§ **WHAT IS REQUIRED**
If a picture appears in the records, leave it out and transcribe the rest exactly.

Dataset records

######

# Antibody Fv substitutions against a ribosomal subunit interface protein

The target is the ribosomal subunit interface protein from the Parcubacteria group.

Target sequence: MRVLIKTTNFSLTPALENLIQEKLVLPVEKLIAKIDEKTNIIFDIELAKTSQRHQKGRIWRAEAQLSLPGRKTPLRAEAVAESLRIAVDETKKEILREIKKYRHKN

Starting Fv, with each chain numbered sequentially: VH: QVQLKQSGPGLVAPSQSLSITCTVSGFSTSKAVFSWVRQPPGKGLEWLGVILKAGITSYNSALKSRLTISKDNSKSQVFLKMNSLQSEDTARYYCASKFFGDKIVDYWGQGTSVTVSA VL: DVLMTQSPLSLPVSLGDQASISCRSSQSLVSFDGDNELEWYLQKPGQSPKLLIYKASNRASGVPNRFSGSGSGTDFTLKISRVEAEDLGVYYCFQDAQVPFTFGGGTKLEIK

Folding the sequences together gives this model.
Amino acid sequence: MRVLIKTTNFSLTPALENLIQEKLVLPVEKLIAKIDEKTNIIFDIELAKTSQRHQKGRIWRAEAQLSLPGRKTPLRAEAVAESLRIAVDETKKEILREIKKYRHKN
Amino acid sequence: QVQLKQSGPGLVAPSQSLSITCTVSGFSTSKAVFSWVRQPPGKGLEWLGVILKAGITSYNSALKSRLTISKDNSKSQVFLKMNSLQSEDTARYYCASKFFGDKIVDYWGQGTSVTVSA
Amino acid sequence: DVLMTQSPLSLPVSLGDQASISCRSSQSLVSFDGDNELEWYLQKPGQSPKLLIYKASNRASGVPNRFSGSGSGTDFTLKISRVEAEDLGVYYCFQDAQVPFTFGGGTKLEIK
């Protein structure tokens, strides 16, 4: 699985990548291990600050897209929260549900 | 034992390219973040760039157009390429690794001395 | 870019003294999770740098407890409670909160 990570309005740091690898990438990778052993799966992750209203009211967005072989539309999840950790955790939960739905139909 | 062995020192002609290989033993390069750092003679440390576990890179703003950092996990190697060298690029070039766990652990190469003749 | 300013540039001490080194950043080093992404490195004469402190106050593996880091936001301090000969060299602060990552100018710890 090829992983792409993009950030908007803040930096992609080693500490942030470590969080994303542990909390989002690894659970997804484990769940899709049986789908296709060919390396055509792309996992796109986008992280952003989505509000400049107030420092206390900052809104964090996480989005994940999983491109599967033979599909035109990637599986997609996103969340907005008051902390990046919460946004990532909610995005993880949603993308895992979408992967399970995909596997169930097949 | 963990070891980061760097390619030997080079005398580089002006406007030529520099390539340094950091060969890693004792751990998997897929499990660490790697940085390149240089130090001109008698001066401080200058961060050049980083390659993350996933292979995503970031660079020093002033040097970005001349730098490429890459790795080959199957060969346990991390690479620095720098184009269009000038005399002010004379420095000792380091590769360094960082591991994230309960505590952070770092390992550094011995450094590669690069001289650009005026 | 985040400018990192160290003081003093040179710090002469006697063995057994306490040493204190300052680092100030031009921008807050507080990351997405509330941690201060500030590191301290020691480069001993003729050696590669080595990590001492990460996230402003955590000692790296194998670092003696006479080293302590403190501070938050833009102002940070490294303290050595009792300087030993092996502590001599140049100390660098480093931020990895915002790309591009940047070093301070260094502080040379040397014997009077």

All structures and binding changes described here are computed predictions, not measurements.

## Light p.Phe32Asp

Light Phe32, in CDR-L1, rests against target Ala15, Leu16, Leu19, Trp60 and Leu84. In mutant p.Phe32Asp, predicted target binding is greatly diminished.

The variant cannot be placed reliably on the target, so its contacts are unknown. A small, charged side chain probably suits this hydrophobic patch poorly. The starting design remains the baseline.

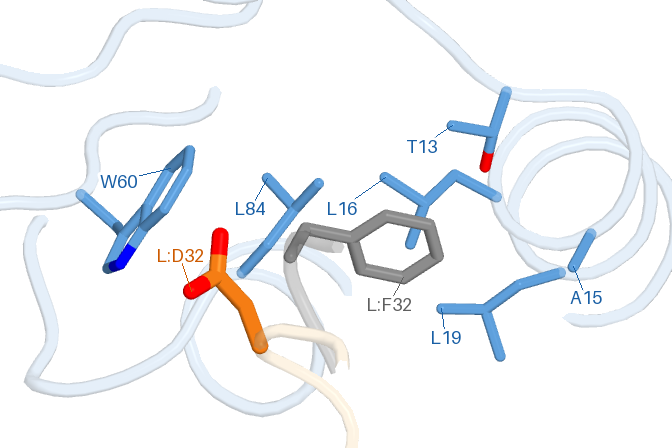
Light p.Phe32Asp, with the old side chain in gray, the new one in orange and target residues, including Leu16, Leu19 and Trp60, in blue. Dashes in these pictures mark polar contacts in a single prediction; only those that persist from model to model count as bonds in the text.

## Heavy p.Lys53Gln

######

§ **RESPONSE**
# Antibody Fv substitutions against a ribosomal subunit interface protein

The target is the ribosomal subunit interface protein from the Parcubacteria group.

Target sequence: MRVLIKTTNFSLTPALENLIQEKLVLPVEKLIAKIDEKTNIIFDIELAKTSQRHQKGRIWRAEAQLSLPGRKTPLRAEAVAESLRIAVDETKKEILREIKKYRHKN

Starting Fv, with each chain numbered sequentially: VH: QVQLKQSGPGLVAPSQSLSITCTVSGFSTSKAVFSWVRQPPGKGLEWLGVILKAGITSYNSALKSRLTISKDNSKSQVFLKMNSLQSEDTARYYCASKFFGDKIVDYWGQGTSVTVSA VL: DVLMTQSPLSLPVSLGDQASISCRSSQSLVSFDGDNELEWYLQKPGQSPKLLIYKASNRASGVPNRFSGSGSGTDFTLKISRVEAEDLGVYYCFQDAQVPFTFGGGTKLEIK

Folding the sequences together gives this model.
Amino acid sequence: MRVLIKTTNFSLTPALENLIQEKLVLPVEKLIAKIDEKTNIIFDIELAKTSQRHQKGRIWRAEAQLSLPGRKTPLRAEAVAESLRIAVDETKKEILREIKKYRHKN
Amino acid sequence: QVQLKQSGPGLVAPSQSLSITCTVSGFSTSKAVFSWVRQPPGKGLEWLGVILKAGITSYNSALKSRLTISKDNSKSQVFLKMNSLQSEDTARYYCASKFFGDKIVDYWGQGTSVTVSA
Amino acid sequence: DVLMTQSPLSLPVSLGDQASISCRSSQSLVSFDGDNELEWYLQKPGQSPKLLIYKASNRASGVPNRFSGSGSGTDFTLKISRVEAEDLGVYYCFQDAQVPFTFGGGTKLEIK
């Protein structure tokens, strides 16, 4: 699985990548291990600050897209929260549900 | 034992390219973040760039157009390429690794001395 | 870019003294999770740098407890409670909160 990570309005740091690898990438990778052993799966992750209203009211967005072989539309999840950790955790939960739905139909 | 062995020192002609290989033993390069750092003679440390576990890179703003950092996990190697060298690029070039766990652990190469003749 | 300013540039001490080194950043080093992404490195004469402190106050593996880091936001301090000969060299602060990552100018710890 090829992983792409993009950030908007803040930096992609080693500490942030470590969080994303542990909390989002690894659970997804484990769940899709049986789908296709060919390396055509792309996992796109986008992280952003989505509000400049107030420092206390900052809104964090996480989005994940999983491109599967033979599909035109990637599986997609996103969340907005008051902390990046919460946004990532909610995005993880949603993308895992979408992967399970995909596997169930097949 | 963990070891980061760097390619030997080079005398580089002006406007030529520099390539340094950091060969890693004792751990998997897929499990660490790697940085390149240089130090001109008698001066401080200058961060050049980083390659993350996933292979995503970031660079020093002033040097970005001349730098490429890459790795080959199957060969346990991390690479620095720098184009269009000038005399002010004379420095000792380091590769360094960082591991994230309960505590952070770092390992550094011995450094590669690069001289650009005026 | 985040400018990192160290003081003093040179710090002469006697063995057994306490040493204190300052680092100030031009921008807050507080990351997405509330941690201060500030590191301290020691480069001993003729050696590669080595990590001492990460996230402003955590000692790296194998670092003696006479080293302590403190501070938050833009102002940070490294303290050595009792300087030993092996502590001599140049100390660098480093931020990895915002790309591009940047070093301070260094502080040379040397014997009077």

All structures and binding changes described here are computed predictions, not measurements.

## Light p.Phe32Asp

Light Phe32, in CDR-L1, rests against target Ala15, Leu16, Leu19, Trp60 and Leu84. In mutant p.Phe32Asp, predicted target binding is greatly diminished.

The variant cannot be placed reliably on the target, so its contacts are unknown. A small, charged side chain probably suits this hydrophobic patch poorly. The starting design remains the baseline.

Light p.Phe32Asp, with the old side chain in gray, the new one in orange and target residues, including Leu16, Leu19 and Trp60, in blue. Dashes in these pictures mark polar contacts in a single prediction; only those that persist from model to model count as bonds in the text.

## Heavy p.Lys53Gln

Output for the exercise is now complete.